I ve tried almost everything. The panel says ICC Display Transform, then I change it manually to Unmanaged, it gets back to the photo expose level as shot, however, when I start to edit the photo with the right side sliders, everything works perfectly, but at the bottom right there will be a thumbnail of the editing photo which is overexposed, therefore, when I click on the develop button to do the prosses, the photo converts to a JPG overexposed and the editing doesn’t look like the way I want. please try to develop my raw file. might work for you, but it doesnt work for me.

Ps. This never happens to JPG files, only RAW.

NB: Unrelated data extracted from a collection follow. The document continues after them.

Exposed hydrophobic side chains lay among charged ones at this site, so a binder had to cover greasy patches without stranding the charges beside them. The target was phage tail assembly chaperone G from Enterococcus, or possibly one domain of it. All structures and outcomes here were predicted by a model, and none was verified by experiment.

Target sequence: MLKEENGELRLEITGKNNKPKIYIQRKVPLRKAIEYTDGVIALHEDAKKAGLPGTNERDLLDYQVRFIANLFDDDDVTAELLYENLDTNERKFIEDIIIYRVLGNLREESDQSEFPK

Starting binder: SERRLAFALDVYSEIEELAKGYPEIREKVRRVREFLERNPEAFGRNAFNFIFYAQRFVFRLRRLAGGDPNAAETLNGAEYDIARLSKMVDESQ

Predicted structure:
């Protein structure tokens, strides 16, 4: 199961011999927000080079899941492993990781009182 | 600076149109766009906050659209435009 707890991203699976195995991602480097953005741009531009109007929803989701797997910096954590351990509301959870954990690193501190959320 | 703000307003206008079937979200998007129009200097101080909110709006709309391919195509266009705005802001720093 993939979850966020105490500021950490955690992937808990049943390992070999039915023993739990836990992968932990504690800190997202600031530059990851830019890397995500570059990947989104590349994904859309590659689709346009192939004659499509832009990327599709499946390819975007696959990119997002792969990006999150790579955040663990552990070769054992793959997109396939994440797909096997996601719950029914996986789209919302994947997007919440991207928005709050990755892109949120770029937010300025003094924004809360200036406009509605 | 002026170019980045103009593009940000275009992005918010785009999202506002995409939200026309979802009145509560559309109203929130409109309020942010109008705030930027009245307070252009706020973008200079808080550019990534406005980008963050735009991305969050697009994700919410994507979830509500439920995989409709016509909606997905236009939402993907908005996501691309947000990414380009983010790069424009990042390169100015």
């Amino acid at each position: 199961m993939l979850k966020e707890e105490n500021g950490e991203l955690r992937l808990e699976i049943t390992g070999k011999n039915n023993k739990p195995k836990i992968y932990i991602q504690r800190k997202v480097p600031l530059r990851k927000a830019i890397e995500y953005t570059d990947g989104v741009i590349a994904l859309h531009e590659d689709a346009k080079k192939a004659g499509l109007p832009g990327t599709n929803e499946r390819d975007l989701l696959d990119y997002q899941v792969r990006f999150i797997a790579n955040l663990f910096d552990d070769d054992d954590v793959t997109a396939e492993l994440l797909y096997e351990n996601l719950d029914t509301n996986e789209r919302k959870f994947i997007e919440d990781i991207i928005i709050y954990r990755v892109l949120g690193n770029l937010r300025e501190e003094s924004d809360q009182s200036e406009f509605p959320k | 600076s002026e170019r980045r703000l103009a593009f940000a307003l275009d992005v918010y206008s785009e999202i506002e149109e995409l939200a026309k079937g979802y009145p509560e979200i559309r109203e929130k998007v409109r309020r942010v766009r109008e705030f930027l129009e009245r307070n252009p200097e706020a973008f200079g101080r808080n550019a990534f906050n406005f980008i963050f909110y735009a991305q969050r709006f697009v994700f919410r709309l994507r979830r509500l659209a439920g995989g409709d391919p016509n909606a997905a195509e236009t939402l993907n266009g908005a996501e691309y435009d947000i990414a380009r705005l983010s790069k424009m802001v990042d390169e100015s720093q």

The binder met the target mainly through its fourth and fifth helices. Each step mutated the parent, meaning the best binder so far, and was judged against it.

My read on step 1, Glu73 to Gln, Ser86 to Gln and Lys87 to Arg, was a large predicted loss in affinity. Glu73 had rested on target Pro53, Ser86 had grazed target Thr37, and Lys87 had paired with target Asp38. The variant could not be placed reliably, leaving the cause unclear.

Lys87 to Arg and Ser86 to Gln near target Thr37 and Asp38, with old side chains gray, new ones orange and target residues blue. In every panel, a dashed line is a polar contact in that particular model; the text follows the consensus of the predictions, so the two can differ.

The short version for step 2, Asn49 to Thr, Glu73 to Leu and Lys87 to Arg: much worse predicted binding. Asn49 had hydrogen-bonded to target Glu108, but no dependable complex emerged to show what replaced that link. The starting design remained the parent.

Hi, please could I advise not to touch the options on the 32-bit Preview Panel—the Display Transform should be set to ICC Display Transform and left on that option. Unmanaged is for edge cases when you need to see the scene-referred (linear) representation of the image, it doesn't apply to most photography/image editing workflows.

By default (when developing to 16-bit), if you try and make edits with an Unmanaged view and then click Develop, the developed image will appear significantly brighter. This is because you are moving from Unmanaged (linear) to a non-linear view transform, and this behaviour is by design. When editing 8-bit and 16-bit documents, the non-linear view transform is accurate and will reflect how your image will look when exported.

It's possible to type several paragraphs about all of this, but that wouldn't really have much relevance. In order to troubleshoot this issue, please could you ensure Display Transform is set to ICC Display Transform, perform some edits to your image, develop it, then see if the developed result looks the same? What we need to do is eliminate the 32-bit Preview Panel settings as a factor as they're only complicating the issue.

 

Quote

but at the bottom right there will be a thumbnail of the editing photo which is overexposed

As an aside, this is likely because the navigator preview still has the non-linear view transform applied—in this instance, that's actually correct and is an accurate representation of how your image will look in the main Photo Persona and when exported.

 

On 8/6/2019 at 7:09 AM, firstdefence said:

In Develop Persona, go to View > Studio > 32-bit Preview The 32-bit Preview panel will open, by default it should be set to...

  • Preview exposure: 0
  • Preview Gamma: 1
  • Display Transform: ICC Display Transform.

You can adjust the Preview exposure and Gamma to suit, 

Just a side note, you shouldn't change preview exposure and gamma with the expectation of them having an effect on the final image–they're non-destructive and applied at the view stage, they have no bearing on the numbers (pixel values) within the document.

To be blunt, for the majority of photographic image editing cases, the 32-bit Preview panel should just be left alone :ph34r: it does have a valid use if you want to enable HDR and see the extended brightness values of your document/image, but until HDR adoption becomes more widespread and supported within image viewers, web browsers etc its usefulness is limited since you would still have to tone map an SDR version of your image for export.